Recherche
Chroniques
Johann Sebastian Bach
Concerti brandebourgeois BWV 1046 à BWV 1051
Un illustre Saxon devait imaginer un jour de s'inspirer de la musique italienne dans sa propre production. Outre les nombreuses transcriptions pour clavier de pages pour d'autres instruments, qu'elles proviennent de Corelli, Marcello ou Vivaldi, Johann Sebastian Bach aventura sa facture dans l'écriture de concerti, faisant se confronter la fantaisie de ses sources à la rigueur de sa pensée musicale. Outre quelques célèbres partitions pour violon ou plusieurs violons, pour claviers ou plusieurs claviers, on lui doit les six concerts à plusieurs dédiées au Marggraf de Brandenbourg, sur lesquels Rinaldo Alessandrini et ses musiciens du Concerto Italiano se sont penchés jusqu'à enregistrer ce coffret publié aujourd'hui par Naïve. Ainsi, cet élément italien qui féconda l'Allemand, principalement filé à travers l'utilisation du violon, partant qu'il sut également y mêler l'influence française, se trouve souligné par des artistes que l'on entend souvent dans les œuvres de Vivaldi ; un certain exotisme s'inverse donc, révélant alors, par delà une non négligeable distance séculaire, un constant souci formel allemand qui semble avoir mis en ordre les charmes de la manière italienne. On écoutera donc avec d'autant d'intérêt ces enregistrements parfaitement dosés – où l'excellence de la trompette de Gabriele Cassone fait les délices du Concerto en fa majeur n°2, par exemple – dont on appréciera l'équilibre idéal.

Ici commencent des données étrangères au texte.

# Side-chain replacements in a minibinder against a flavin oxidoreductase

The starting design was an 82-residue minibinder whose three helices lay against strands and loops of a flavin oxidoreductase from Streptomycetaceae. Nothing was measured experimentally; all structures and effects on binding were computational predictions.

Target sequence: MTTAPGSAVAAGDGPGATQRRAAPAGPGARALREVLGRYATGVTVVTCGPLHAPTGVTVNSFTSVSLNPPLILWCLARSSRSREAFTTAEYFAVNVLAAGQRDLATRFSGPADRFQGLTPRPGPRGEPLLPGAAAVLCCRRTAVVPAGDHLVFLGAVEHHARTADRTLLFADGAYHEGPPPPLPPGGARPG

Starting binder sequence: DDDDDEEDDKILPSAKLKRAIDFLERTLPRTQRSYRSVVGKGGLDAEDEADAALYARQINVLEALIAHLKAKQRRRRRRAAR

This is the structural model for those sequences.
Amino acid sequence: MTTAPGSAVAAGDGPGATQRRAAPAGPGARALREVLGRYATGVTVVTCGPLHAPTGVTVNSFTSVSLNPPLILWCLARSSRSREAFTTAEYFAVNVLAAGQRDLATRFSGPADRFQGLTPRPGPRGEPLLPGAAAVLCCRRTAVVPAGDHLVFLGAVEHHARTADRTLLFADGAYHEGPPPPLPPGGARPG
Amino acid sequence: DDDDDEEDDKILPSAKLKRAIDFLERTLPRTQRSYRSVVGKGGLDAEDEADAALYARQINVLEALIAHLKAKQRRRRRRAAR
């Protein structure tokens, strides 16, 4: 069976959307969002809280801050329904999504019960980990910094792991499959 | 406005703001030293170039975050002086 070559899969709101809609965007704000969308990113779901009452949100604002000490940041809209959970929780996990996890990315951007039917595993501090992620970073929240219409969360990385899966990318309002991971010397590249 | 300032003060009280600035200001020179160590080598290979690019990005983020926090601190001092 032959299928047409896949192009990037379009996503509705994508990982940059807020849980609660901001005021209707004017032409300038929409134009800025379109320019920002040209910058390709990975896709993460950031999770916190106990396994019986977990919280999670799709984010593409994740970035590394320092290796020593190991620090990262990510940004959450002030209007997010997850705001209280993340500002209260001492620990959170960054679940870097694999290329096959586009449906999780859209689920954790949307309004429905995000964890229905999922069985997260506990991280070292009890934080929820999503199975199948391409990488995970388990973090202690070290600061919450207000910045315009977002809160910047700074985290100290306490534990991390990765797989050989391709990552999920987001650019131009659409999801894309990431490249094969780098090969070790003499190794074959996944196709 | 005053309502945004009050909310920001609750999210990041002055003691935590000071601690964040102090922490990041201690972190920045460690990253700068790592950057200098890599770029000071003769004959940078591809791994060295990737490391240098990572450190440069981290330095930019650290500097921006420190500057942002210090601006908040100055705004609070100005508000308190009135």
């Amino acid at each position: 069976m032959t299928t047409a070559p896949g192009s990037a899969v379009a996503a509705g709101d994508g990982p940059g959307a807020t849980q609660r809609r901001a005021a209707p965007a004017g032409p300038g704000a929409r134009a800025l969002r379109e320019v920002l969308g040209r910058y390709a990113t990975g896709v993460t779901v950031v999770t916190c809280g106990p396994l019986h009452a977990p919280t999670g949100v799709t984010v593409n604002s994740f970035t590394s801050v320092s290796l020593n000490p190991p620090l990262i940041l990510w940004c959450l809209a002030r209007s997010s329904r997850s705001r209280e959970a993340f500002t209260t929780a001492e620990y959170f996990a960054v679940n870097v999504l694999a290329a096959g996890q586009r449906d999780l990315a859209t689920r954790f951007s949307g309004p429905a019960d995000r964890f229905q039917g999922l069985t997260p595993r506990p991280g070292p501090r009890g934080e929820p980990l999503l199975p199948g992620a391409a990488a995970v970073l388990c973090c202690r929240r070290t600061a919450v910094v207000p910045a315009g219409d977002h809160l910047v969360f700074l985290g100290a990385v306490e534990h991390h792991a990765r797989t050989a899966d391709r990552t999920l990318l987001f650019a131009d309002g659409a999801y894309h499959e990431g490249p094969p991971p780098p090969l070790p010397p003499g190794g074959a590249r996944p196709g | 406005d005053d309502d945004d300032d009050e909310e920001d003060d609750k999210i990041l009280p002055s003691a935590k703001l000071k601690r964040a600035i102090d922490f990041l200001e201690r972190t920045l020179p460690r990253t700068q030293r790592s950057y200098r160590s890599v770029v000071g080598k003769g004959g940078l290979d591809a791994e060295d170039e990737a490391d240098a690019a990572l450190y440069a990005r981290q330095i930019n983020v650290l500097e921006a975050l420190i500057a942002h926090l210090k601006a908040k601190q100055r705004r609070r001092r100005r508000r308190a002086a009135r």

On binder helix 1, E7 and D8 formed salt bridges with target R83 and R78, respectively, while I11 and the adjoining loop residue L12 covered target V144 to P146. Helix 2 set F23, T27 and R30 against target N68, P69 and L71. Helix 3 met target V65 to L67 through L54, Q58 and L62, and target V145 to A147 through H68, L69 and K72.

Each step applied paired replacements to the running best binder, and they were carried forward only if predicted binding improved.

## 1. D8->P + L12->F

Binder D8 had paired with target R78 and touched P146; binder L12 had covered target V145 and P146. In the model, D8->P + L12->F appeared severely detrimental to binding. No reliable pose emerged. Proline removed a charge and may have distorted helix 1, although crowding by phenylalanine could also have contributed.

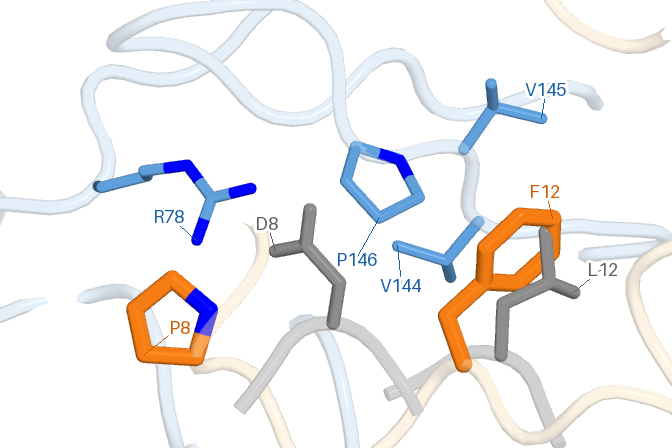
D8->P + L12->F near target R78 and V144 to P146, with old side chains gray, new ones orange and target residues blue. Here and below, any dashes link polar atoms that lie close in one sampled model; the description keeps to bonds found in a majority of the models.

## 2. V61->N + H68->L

Avec ces Brandebourgeois BWV 1046 à 1051, le label livre un court DVD (environ trois quart d'heure) filmé avec talent par Philippe Béziat qui tourne ses angles sur les plafonds et statues en autant de volutes, usant de cette manière de prise de vue qu'au cinéma l'on appelle précisément baroque. On y rencontrera Rinaldo Alessandrini en répétition, expliquant qu'à ses yeux le travail du disque est peut-être le même que celui de l'écrivain prenant le temps de relire et de peaufiner ce qu'il fait. C'est émouvant de l'entendre souhaiter qu'un bon disque, même dix ans après qu'on l'ait acheté, ne se puisse démoder. Il échange là ses impressions sur Rome, ville musée regorgeant de palais, qui inspire particulièrement sa pratique de la musique baroque. Pour lui, les Brandebourgeois constituent une collection unique de concerti pour tous les instruments de l'orchestre d'alors. Le catalogue de musique purement instrumentale de Bach demeure très restreint, par rapport à sa musique vocale ; or, ce catalogue s'avère extrêmement complet. Derrière son clavecin, dans la fosse de l'Opéra de Strasbourg, le chef nous explique comment fonctionne ces œuvres, mettant l'accent sur le soin apporté à l'articulation.
Ce DVD nous aide-t-il à écouter le disque, ou aide-t-il Naïve à vendre le produit ? Tout un chacun se plaignant de la crise du disque, la question peut se poser en ses termes : le but est-il culturel ou promotionnel ? Sans doute un peu des deux. Sans doute sera-t-il préférable de ne pas s'interroger et d'en regarder les images – co-produites par Mezzo, Point du jour et Naïve, avec l'aide du Centre National de la Cinématographie – en toute candeur, ne s'attachant qu'au propos artistique d'Alessandrini, comme pour goûter mieux encore ses beaux enregistrements.